Мне самому взрывать чего в голову не придет. Да я, окромя спичек, ничего и не взрывал отроду. И где ее, взрывчатку, взять, понятия не имею. Ребята, которые меня подговорили, не сантехниками работают, у них все необходимое имеется. Говорят, сунь ты одному чечену узелок под ноги, скажи, что в тряпках деньги на святое дело, да сваливай, и чтобы парень-чечен свалил из автобуса обязательно. Мол, мешочек нужный человек подберет. Ну а когда рванет, мы чечена того за жабры и возьмем. А он в Чечне роду знаменитого. По суду ему вышку наверняка определят, вот скандала-то будет. Я поначалу-то несогласный был, но, когда разговор за баксы пошел, я и задумался. Ну и рассудил, людей так и так убивают, и пользы от их смерти никакой. А тут мне навар солидный. Ну а за совесть я уже говорил, дом с крыши течет. Пусть они верха перестелют, до крыльца дело не скоро дойдет.
Вердин согласно кивал, его напарник делал вид, что записывает.
– Александр, все понял? – спросил Вердин.
– Да, вроде ясно. – Парень убрал карандаш, сунул блокнот в карман. – Я им такую речь толкну, содрогнутся. Можно я добавлю, кто чего людям перед выборами обещал и чего мы имеем?

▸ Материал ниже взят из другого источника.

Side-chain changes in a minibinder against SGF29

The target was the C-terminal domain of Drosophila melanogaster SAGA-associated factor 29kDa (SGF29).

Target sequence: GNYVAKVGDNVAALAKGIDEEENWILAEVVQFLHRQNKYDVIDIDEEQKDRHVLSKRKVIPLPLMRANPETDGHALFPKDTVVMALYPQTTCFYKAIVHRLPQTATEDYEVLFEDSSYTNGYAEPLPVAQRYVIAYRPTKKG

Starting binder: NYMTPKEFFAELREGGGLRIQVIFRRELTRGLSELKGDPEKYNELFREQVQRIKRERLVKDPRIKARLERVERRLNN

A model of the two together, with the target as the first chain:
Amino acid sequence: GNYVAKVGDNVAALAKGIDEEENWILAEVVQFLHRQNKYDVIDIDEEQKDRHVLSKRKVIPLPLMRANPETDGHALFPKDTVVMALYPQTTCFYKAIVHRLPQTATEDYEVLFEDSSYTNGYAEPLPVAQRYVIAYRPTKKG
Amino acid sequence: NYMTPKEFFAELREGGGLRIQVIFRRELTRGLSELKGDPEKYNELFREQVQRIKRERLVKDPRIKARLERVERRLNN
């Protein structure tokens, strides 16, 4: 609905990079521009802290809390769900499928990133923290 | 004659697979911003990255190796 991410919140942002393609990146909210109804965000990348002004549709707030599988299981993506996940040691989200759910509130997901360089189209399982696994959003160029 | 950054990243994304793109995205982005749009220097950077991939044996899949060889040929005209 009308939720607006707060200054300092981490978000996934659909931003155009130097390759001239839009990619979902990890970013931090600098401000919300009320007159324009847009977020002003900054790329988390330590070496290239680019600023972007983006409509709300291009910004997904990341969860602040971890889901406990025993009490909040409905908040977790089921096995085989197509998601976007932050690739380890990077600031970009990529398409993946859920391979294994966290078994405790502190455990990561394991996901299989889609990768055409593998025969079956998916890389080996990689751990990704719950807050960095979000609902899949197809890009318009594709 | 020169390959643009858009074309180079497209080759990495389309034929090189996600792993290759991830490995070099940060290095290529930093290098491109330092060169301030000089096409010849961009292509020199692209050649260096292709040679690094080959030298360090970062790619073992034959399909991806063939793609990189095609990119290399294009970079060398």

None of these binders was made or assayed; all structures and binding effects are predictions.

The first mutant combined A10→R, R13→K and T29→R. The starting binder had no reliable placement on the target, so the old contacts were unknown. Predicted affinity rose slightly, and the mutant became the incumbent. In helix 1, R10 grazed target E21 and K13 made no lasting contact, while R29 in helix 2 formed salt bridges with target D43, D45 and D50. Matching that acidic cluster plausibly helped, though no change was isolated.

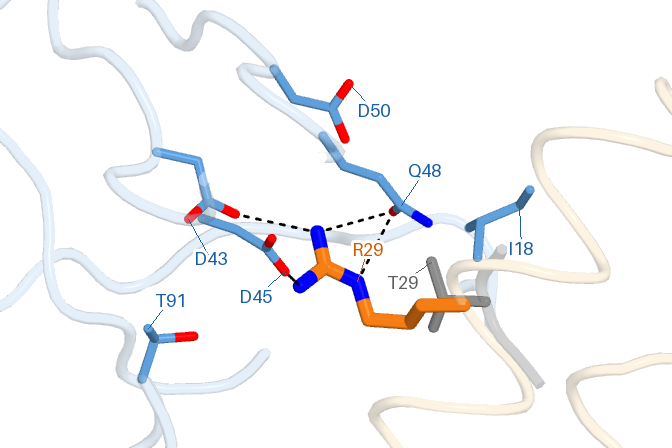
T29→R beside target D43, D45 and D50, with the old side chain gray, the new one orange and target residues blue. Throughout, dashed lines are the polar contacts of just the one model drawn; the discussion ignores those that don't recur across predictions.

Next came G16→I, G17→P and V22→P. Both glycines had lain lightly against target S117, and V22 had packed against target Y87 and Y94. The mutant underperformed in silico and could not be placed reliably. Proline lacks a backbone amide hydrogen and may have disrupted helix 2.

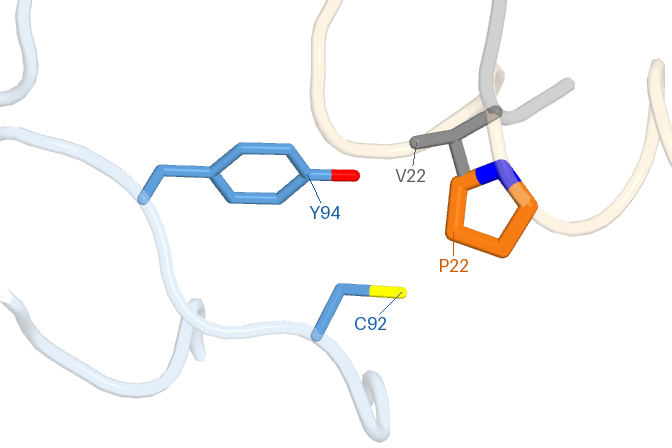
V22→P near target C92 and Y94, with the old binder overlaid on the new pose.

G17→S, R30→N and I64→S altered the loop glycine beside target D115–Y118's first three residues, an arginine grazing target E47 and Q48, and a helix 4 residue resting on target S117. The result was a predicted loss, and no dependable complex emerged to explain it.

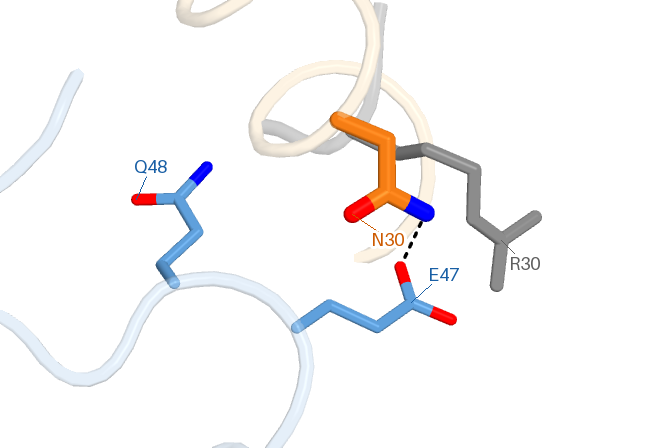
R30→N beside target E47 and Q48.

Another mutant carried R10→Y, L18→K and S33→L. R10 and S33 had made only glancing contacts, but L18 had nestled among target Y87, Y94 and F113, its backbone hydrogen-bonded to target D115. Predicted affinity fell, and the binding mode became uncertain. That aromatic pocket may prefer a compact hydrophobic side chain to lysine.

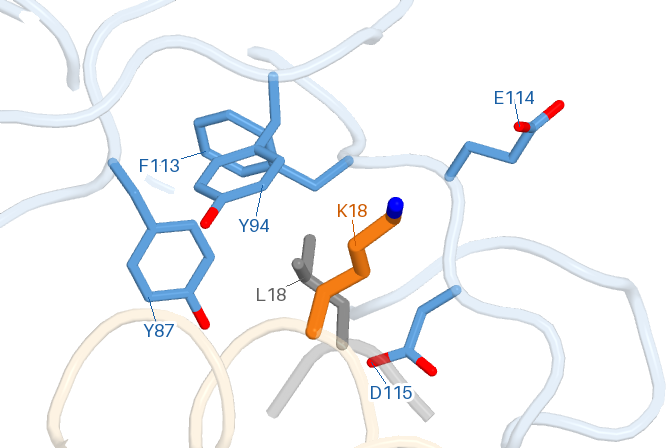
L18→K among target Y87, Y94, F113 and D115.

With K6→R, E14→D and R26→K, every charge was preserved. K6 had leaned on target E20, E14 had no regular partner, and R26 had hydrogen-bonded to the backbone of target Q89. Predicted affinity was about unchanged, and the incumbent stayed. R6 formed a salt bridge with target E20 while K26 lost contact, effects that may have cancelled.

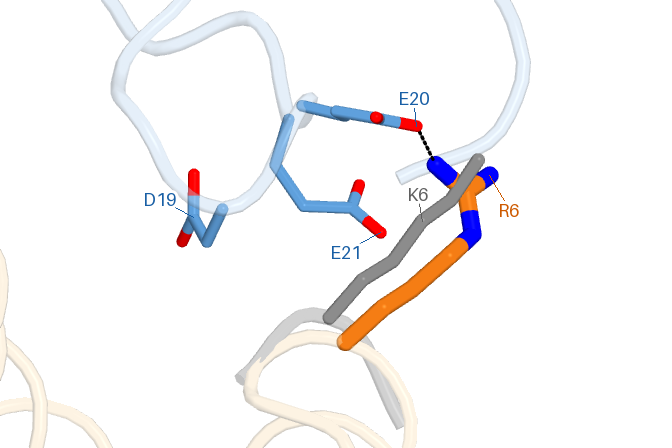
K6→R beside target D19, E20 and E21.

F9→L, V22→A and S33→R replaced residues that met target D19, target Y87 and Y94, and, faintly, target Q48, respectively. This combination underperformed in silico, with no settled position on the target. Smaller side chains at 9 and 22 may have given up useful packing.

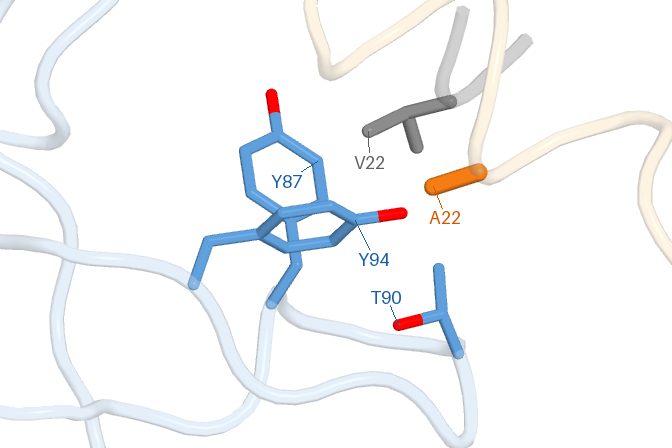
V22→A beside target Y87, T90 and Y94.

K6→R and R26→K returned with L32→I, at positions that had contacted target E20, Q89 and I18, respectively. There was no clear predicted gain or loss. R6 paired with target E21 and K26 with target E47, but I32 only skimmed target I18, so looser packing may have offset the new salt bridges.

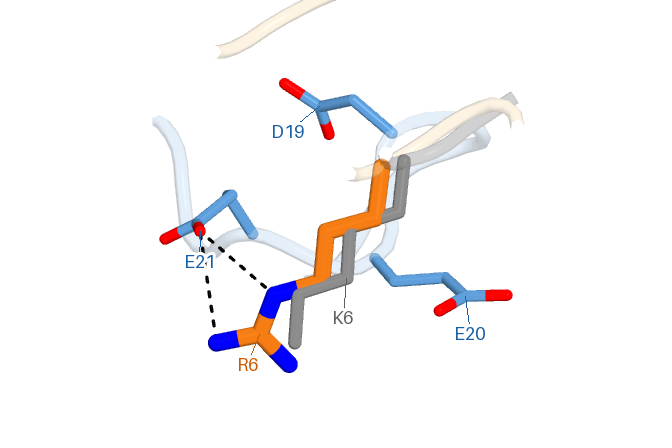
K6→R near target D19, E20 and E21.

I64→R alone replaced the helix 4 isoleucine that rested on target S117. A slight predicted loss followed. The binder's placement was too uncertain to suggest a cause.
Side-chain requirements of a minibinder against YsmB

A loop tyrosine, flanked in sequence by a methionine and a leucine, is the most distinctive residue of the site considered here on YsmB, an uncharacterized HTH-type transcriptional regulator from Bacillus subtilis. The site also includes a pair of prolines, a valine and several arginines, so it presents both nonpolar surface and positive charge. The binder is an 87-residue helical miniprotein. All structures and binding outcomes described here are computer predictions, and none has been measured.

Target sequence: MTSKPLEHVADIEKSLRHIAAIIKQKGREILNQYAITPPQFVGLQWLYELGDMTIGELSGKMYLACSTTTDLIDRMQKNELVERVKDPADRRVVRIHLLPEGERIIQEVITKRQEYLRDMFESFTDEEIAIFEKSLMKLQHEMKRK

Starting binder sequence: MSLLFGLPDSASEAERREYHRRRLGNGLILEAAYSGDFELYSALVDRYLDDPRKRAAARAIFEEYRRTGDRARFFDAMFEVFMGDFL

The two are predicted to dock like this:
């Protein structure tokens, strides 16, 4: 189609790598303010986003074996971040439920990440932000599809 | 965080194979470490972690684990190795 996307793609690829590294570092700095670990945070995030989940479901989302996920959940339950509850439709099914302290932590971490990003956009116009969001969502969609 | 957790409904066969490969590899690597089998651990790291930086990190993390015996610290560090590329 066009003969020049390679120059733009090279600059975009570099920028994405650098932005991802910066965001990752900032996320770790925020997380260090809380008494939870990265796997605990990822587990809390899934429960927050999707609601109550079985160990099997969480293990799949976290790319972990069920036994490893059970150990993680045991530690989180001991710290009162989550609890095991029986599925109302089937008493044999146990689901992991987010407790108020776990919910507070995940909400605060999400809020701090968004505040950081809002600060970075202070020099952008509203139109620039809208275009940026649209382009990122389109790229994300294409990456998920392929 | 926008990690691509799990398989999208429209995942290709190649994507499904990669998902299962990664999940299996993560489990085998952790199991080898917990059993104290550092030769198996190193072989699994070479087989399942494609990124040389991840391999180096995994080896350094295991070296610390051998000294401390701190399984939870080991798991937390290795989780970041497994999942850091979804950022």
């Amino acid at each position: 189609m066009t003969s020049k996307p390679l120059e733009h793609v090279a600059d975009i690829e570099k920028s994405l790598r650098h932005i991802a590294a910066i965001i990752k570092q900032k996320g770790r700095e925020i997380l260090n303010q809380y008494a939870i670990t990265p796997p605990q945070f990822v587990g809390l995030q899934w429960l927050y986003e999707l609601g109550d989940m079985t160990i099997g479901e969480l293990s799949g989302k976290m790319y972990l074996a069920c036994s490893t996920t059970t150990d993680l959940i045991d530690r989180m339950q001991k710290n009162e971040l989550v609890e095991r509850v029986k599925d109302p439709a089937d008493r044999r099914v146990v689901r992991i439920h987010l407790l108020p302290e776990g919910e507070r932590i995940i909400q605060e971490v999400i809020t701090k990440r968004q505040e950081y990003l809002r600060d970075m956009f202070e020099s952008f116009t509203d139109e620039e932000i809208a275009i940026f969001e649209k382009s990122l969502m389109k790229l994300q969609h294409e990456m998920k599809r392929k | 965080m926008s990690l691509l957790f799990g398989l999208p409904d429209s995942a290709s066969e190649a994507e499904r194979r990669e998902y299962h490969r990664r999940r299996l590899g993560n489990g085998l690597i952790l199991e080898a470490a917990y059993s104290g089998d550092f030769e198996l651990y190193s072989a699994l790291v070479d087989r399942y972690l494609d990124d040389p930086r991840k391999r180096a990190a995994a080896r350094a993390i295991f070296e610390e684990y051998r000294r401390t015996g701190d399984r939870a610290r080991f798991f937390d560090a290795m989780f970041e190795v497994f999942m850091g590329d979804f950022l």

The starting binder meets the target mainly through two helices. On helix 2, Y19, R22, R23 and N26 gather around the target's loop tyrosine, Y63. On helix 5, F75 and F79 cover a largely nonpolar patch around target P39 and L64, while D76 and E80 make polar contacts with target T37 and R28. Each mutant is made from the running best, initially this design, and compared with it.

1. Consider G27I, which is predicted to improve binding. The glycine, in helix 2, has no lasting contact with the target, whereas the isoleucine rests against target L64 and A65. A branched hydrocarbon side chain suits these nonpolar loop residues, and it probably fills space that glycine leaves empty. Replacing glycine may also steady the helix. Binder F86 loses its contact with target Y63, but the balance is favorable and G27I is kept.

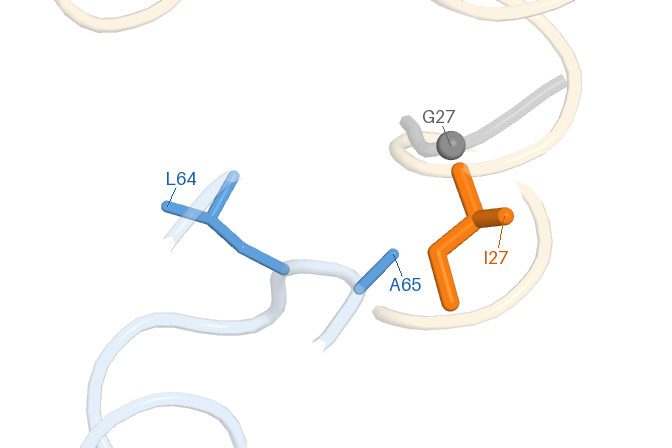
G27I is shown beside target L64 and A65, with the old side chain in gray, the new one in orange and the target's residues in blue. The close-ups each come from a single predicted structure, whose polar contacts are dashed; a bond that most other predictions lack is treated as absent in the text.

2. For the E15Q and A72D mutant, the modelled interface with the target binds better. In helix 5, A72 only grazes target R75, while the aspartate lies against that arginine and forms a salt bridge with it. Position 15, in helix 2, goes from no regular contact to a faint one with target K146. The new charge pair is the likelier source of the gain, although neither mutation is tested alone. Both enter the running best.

– Да не к месту вроде? – усомнился Вердин.
– Скажи, скажи. – Иван вытер жирные губы. – Ты, парень, не в себе, чего хочешь говорить можешь. А людям лишний раз услышать не мешает.
– Иван, ты пить кончай, еще переодеться следует, – сказал Вердин.
– У, шкура вонючая, аж воротит! – Иван поднялся. – Вы когда меня из узилища вытащите? Я, когда меня в камеру на Петровку перевели, уже совсем было распрощался со своей молодой жизнью.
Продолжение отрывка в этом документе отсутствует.